Look through the data below for the line with "## L98W and F107K" and the line with "16, 4: 089973986490199943950037992002070349190291", then output those two and all lines in between, exactly as written.

========================================

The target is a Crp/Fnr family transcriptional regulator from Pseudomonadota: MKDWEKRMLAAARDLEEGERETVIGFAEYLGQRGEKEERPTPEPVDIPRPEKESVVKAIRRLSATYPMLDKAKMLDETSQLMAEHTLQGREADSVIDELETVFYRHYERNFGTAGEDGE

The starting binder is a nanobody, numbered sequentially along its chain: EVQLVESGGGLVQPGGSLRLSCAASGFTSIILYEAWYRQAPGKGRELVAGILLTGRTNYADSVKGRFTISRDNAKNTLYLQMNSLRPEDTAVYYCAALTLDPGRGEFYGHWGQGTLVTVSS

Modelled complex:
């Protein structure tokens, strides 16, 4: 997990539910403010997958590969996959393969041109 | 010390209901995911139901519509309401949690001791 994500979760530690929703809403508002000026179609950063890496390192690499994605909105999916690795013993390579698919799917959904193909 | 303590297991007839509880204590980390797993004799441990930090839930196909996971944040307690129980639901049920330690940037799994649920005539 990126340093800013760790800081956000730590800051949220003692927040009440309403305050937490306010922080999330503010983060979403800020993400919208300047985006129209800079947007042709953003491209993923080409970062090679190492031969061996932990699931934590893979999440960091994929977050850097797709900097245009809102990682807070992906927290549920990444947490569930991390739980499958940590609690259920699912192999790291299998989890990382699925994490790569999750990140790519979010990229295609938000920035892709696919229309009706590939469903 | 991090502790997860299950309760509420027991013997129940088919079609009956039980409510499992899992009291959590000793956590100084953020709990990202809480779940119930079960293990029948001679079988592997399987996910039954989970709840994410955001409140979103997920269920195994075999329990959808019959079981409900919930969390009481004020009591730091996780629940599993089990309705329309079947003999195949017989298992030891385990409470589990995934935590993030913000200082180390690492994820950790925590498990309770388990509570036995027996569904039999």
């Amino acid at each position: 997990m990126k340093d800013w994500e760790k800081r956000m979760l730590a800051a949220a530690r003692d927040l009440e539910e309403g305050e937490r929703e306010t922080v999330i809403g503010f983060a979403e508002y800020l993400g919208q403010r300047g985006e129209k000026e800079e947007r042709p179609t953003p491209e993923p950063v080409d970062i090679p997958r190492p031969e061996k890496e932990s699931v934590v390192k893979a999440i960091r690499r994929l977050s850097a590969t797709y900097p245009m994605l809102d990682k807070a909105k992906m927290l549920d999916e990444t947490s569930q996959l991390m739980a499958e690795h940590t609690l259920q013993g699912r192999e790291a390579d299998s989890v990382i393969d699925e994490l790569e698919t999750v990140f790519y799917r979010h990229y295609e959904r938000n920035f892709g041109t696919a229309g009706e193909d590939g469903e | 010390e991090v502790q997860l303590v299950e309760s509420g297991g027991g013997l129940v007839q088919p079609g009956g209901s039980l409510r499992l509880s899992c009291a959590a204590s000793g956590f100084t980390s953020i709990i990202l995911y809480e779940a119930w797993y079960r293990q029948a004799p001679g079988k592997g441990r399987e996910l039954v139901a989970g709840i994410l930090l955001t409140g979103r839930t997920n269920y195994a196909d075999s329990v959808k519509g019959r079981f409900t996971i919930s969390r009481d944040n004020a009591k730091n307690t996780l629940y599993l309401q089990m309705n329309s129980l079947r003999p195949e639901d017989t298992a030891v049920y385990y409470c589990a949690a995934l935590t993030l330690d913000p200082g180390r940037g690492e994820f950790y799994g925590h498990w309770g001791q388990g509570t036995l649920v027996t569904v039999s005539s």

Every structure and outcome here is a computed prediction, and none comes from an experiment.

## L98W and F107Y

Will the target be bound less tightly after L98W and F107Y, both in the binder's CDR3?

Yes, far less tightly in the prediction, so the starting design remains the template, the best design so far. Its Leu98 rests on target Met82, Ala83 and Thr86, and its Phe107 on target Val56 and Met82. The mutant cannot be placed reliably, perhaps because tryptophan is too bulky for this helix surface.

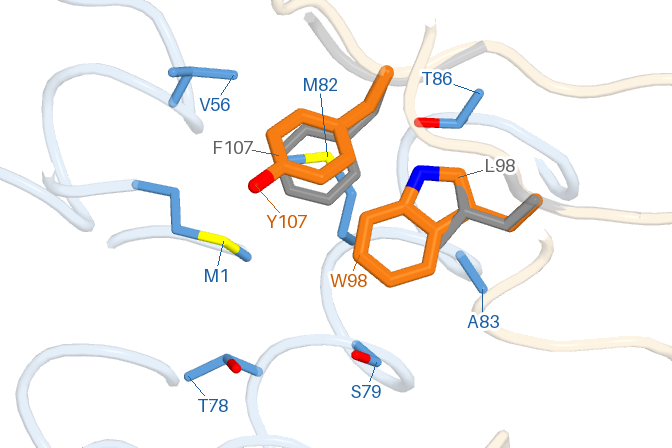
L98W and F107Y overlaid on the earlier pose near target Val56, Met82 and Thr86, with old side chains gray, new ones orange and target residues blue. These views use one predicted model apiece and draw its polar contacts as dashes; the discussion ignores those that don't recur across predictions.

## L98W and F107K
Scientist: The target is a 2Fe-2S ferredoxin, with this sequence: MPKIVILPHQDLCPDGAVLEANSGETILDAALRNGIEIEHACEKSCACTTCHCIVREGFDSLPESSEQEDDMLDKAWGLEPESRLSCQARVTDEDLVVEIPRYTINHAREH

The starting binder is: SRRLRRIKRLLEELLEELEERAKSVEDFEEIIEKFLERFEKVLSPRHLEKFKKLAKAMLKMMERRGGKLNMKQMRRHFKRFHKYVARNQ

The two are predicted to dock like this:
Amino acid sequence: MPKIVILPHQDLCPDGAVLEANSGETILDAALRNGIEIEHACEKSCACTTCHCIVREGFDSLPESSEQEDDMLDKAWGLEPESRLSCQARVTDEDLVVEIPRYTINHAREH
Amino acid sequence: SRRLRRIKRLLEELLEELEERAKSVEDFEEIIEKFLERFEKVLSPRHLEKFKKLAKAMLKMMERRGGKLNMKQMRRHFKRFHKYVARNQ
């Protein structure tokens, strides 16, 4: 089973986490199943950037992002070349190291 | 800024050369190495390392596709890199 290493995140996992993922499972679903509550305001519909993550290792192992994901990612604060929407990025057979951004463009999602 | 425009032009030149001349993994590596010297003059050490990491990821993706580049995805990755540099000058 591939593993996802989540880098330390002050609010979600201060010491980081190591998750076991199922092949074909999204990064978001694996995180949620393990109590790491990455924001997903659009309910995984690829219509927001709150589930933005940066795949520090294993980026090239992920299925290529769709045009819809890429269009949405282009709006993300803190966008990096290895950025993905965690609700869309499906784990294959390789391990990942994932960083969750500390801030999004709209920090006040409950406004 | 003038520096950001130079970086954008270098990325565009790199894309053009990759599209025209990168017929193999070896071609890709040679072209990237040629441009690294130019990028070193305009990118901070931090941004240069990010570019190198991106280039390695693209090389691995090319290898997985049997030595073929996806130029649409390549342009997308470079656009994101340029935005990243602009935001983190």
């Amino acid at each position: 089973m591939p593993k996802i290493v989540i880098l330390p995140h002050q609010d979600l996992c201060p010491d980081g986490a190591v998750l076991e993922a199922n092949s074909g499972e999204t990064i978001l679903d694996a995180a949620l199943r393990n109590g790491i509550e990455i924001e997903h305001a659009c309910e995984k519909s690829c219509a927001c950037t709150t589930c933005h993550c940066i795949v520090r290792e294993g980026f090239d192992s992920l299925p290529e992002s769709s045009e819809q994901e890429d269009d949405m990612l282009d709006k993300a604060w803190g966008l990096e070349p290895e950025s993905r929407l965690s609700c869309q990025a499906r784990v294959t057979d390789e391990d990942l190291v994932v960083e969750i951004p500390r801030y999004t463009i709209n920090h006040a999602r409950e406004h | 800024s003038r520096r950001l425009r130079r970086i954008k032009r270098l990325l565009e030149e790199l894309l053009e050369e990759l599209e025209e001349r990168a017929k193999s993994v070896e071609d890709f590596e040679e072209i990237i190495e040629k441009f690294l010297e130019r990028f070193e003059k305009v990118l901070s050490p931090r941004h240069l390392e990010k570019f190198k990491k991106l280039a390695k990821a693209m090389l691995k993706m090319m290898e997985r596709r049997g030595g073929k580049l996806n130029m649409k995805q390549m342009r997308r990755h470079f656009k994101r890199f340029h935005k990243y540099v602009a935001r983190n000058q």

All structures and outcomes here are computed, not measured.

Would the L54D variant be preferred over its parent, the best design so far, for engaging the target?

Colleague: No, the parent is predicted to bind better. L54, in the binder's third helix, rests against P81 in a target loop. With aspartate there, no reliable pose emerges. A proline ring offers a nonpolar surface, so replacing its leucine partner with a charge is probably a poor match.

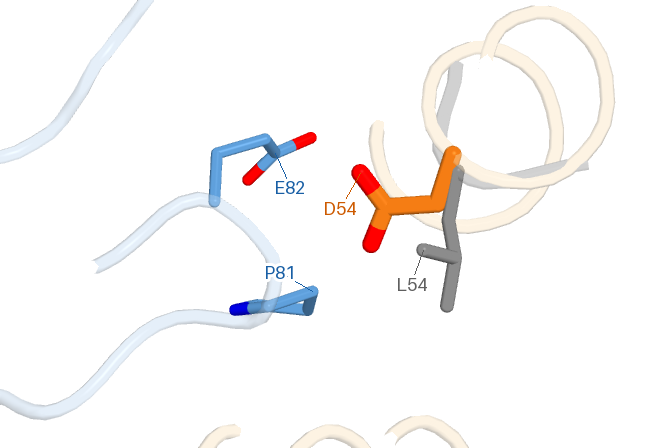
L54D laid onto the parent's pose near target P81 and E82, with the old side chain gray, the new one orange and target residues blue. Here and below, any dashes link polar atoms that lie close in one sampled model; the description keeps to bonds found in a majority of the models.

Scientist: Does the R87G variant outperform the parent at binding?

========================================

= Response box =
## L98W and F107K
Scientist: The target is a 2Fe-2S ferredoxin, with this sequence: MPKIVILPHQDLCPDGAVLEANSGETILDAALRNGIEIEHACEKSCACTTCHCIVREGFDSLPESSEQEDDMLDKAWGLEPESRLSCQARVTDEDLVVEIPRYTINHAREH

The starting binder is: SRRLRRIKRLLEELLEELEERAKSVEDFEEIIEKFLERFEKVLSPRHLEKFKKLAKAMLKMMERRGGKLNMKQMRRHFKRFHKYVARNQ

The two are predicted to dock like this:
Amino acid sequence: MPKIVILPHQDLCPDGAVLEANSGETILDAALRNGIEIEHACEKSCACTTCHCIVREGFDSLPESSEQEDDMLDKAWGLEPESRLSCQARVTDEDLVVEIPRYTINHAREH
Amino acid sequence: SRRLRRIKRLLEELLEELEERAKSVEDFEEIIEKFLERFEKVLSPRHLEKFKKLAKAMLKMMERRGGKLNMKQMRRHFKRFHKYVARNQ
């Protein structure tokens, strides 16, 4: 089973986490199943950037992002070349190291 | 800024050369190495390392596709890199 290493995140996992993922499972679903509550305001519909993550290792192992994901990612604060929407990025057979951004463009999602 | 425009032009030149001349993994590596010297003059050490990491990821993706580049995805990755540099000058 591939593993996802989540880098330390002050609010979600201060010491980081190591998750076991199922092949074909999204990064978001694996995180949620393990109590790491990455924001997903659009309910995984690829219509927001709150589930933005940066795949520090294993980026090239992920299925290529769709045009819809890429269009949405282009709006993300803190966008990096290895950025993905965690609700869309499906784990294959390789391990990942994932960083969750500390801030999004709209920090006040409950406004 | 003038520096950001130079970086954008270098990325565009790199894309053009990759599209025209990168017929193999070896071609890709040679072209990237040629441009690294130019990028070193305009990118901070931090941004240069990010570019190198991106280039390695693209090389691995090319290898997985049997030595073929996806130029649409390549342009997308470079656009994101340029935005990243602009935001983190």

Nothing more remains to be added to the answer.